* **Exercise**
Pictures stay out; everything else in the listing below is to be restated word for word.

* **Working data**
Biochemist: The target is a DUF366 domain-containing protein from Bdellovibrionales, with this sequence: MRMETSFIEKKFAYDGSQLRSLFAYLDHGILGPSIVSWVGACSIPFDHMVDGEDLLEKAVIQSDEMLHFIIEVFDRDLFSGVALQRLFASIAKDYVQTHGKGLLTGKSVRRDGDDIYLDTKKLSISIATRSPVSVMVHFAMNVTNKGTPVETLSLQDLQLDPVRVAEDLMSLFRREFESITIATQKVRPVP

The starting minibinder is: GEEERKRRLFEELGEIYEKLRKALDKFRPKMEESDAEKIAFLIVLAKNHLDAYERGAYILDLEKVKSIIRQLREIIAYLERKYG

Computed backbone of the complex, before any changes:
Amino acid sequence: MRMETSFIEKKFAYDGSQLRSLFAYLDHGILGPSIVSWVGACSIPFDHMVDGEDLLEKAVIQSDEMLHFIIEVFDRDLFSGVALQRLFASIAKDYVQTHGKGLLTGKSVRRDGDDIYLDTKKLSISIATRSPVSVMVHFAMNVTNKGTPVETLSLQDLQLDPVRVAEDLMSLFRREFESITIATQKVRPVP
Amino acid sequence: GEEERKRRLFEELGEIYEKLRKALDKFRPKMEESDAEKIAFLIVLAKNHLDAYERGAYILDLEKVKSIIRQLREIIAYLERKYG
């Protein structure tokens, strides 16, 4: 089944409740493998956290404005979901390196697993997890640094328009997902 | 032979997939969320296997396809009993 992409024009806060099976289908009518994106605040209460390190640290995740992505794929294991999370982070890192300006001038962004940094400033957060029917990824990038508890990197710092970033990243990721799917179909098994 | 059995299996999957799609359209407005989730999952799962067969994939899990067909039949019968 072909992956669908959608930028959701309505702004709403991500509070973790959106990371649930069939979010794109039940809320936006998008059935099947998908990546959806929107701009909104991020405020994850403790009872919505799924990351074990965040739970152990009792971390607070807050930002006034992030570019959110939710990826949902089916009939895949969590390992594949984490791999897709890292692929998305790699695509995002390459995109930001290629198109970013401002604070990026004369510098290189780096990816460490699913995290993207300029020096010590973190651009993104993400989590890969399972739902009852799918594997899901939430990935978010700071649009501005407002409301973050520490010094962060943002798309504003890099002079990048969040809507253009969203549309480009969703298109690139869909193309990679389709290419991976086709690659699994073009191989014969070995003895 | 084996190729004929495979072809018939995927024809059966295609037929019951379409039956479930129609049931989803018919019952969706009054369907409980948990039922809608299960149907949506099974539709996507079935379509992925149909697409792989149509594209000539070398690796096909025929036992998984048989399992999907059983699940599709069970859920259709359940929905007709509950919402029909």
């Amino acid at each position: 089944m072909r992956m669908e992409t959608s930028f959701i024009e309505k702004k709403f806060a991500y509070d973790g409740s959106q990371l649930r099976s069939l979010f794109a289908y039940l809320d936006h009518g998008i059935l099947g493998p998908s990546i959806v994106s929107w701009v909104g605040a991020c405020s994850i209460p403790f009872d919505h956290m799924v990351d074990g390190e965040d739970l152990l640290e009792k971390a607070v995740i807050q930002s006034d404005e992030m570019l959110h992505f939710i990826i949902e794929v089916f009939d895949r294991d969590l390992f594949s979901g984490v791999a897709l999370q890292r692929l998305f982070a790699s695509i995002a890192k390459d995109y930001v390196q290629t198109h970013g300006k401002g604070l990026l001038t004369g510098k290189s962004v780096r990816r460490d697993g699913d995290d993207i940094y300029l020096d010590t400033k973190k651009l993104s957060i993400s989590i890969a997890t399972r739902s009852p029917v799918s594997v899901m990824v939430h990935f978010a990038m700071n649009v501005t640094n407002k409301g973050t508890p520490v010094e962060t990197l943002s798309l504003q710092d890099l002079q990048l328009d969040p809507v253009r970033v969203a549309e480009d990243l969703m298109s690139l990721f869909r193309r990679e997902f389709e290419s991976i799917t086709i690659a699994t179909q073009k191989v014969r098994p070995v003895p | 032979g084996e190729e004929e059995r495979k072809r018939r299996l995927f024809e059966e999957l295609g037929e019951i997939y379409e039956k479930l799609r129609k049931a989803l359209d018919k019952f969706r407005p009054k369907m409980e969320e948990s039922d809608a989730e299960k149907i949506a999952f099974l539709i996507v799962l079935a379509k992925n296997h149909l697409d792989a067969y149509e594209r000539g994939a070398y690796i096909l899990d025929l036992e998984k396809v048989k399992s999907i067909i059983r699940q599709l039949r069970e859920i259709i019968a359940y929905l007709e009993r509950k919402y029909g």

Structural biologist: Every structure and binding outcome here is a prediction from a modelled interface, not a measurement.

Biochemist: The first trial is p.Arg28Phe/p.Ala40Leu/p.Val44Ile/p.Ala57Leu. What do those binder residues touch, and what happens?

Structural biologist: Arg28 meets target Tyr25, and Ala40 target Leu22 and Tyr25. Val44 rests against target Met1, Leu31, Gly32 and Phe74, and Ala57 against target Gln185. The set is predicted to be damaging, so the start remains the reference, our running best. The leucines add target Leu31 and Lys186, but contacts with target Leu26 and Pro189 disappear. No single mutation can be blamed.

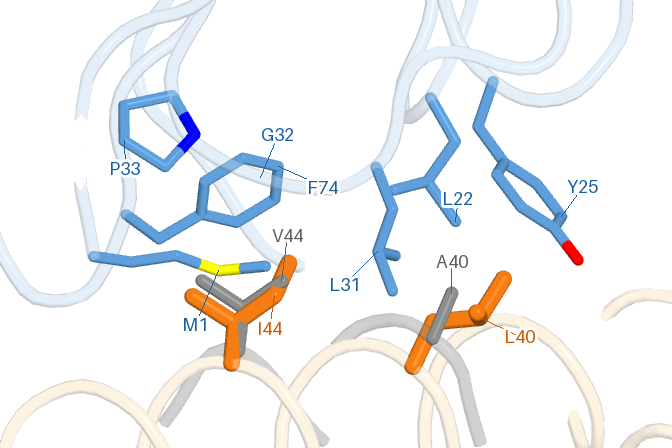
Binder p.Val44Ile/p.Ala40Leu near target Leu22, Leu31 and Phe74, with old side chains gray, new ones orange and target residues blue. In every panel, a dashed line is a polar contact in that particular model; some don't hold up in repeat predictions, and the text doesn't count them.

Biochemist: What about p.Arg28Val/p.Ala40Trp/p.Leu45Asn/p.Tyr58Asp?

* **Task result**
Biochemist: The target is a DUF366 domain-containing protein from Bdellovibrionales, with this sequence: MRMETSFIEKKFAYDGSQLRSLFAYLDHGILGPSIVSWVGACSIPFDHMVDGEDLLEKAVIQSDEMLHFIIEVFDRDLFSGVALQRLFASIAKDYVQTHGKGLLTGKSVRRDGDDIYLDTKKLSISIATRSPVSVMVHFAMNVTNKGTPVETLSLQDLQLDPVRVAEDLMSLFRREFESITIATQKVRPVP

The starting minibinder is: GEEERKRRLFEELGEIYEKLRKALDKFRPKMEESDAEKIAFLIVLAKNHLDAYERGAYILDLEKVKSIIRQLREIIAYLERKYG

Computed backbone of the complex, before any changes:
Amino acid sequence: MRMETSFIEKKFAYDGSQLRSLFAYLDHGILGPSIVSWVGACSIPFDHMVDGEDLLEKAVIQSDEMLHFIIEVFDRDLFSGVALQRLFASIAKDYVQTHGKGLLTGKSVRRDGDDIYLDTKKLSISIATRSPVSVMVHFAMNVTNKGTPVETLSLQDLQLDPVRVAEDLMSLFRREFESITIATQKVRPVP
Amino acid sequence: GEEERKRRLFEELGEIYEKLRKALDKFRPKMEESDAEKIAFLIVLAKNHLDAYERGAYILDLEKVKSIIRQLREIIAYLERKYG
């Protein structure tokens, strides 16, 4: 089944409740493998956290404005979901390196697993997890640094328009997902 | 032979997939969320296997396809009993 992409024009806060099976289908009518994106605040209460390190640290995740992505794929294991999370982070890192300006001038962004940094400033957060029917990824990038508890990197710092970033990243990721799917179909098994 | 059995299996999957799609359209407005989730999952799962067969994939899990067909039949019968 072909992956669908959608930028959701309505702004709403991500509070973790959106990371649930069939979010794109039940809320936006998008059935099947998908990546959806929107701009909104991020405020994850403790009872919505799924990351074990965040739970152990009792971390607070807050930002006034992030570019959110939710990826949902089916009939895949969590390992594949984490791999897709890292692929998305790699695509995002390459995109930001290629198109970013401002604070990026004369510098290189780096990816460490699913995290993207300029020096010590973190651009993104993400989590890969399972739902009852799918594997899901939430990935978010700071649009501005407002409301973050520490010094962060943002798309504003890099002079990048969040809507253009969203549309480009969703298109690139869909193309990679389709290419991976086709690659699994073009191989014969070995003895 | 084996190729004929495979072809018939995927024809059966295609037929019951379409039956479930129609049931989803018919019952969706009054369907409980948990039922809608299960149907949506099974539709996507079935379509992925149909697409792989149509594209000539070398690796096909025929036992998984048989399992999907059983699940599709069970859920259709359940929905007709509950919402029909």
């Amino acid at each position: 089944m072909r992956m669908e992409t959608s930028f959701i024009e309505k702004k709403f806060a991500y509070d973790g409740s959106q990371l649930r099976s069939l979010f794109a289908y039940l809320d936006h009518g998008i059935l099947g493998p998908s990546i959806v994106s929107w701009v909104g605040a991020c405020s994850i209460p403790f009872d919505h956290m799924v990351d074990g390190e965040d739970l152990l640290e009792k971390a607070v995740i807050q930002s006034d404005e992030m570019l959110h992505f939710i990826i949902e794929v089916f009939d895949r294991d969590l390992f594949s979901g984490v791999a897709l999370q890292r692929l998305f982070a790699s695509i995002a890192k390459d995109y930001v390196q290629t198109h970013g300006k401002g604070l990026l001038t004369g510098k290189s962004v780096r990816r460490d697993g699913d995290d993207i940094y300029l020096d010590t400033k973190k651009l993104s957060i993400s989590i890969a997890t399972r739902s009852p029917v799918s594997v899901m990824v939430h990935f978010a990038m700071n649009v501005t640094n407002k409301g973050t508890p520490v010094e962060t990197l943002s798309l504003q710092d890099l002079q990048l328009d969040p809507v253009r970033v969203a549309e480009d990243l969703m298109s690139l990721f869909r193309r990679e997902f389709e290419s991976i799917t086709i690659a699994t179909q073009k191989v014969r098994p070995v003895p | 032979g084996e190729e004929e059995r495979k072809r018939r299996l995927f024809e059966e999957l295609g037929e019951i997939y379409e039956k479930l799609r129609k049931a989803l359209d018919k019952f969706r407005p009054k369907m409980e969320e948990s039922d809608a989730e299960k149907i949506a999952f099974l539709i996507v799962l079935a379509k992925n296997h149909l697409d792989a067969y149509e594209r000539g994939a070398y690796i096909l899990d025929l036992e998984k396809v048989k399992s999907i067909i059983r699940q599709l039949r069970e859920i259709i019968a359940y929905l007709e009993r509950k919402y029909g």

Structural biologist: Every structure and binding outcome here is a prediction from a modelled interface, not a measurement.

Biochemist: The first trial is p.Arg28Phe/p.Ala40Leu/p.Val44Ile/p.Ala57Leu. What do those binder residues touch, and what happens?

Structural biologist: Arg28 meets target Tyr25, and Ala40 target Leu22 and Tyr25. Val44 rests against target Met1, Leu31, Gly32 and Phe74, and Ala57 against target Gln185. The set is predicted to be damaging, so the start remains the reference, our running best. The leucines add target Leu31 and Lys186, but contacts with target Leu26 and Pro189 disappear. No single mutation can be blamed.

Binder p.Val44Ile/p.Ala40Leu near target Leu22, Leu31 and Phe74, with old side chains gray, new ones orange and target residues blue. In every panel, a dashed line is a polar contact in that particular model; some don't hold up in repeat predictions, and the text doesn't count them.

Biochemist: What about p.Arg28Val/p.Ala40Trp/p.Leu45Asn/p.Tyr58Asp?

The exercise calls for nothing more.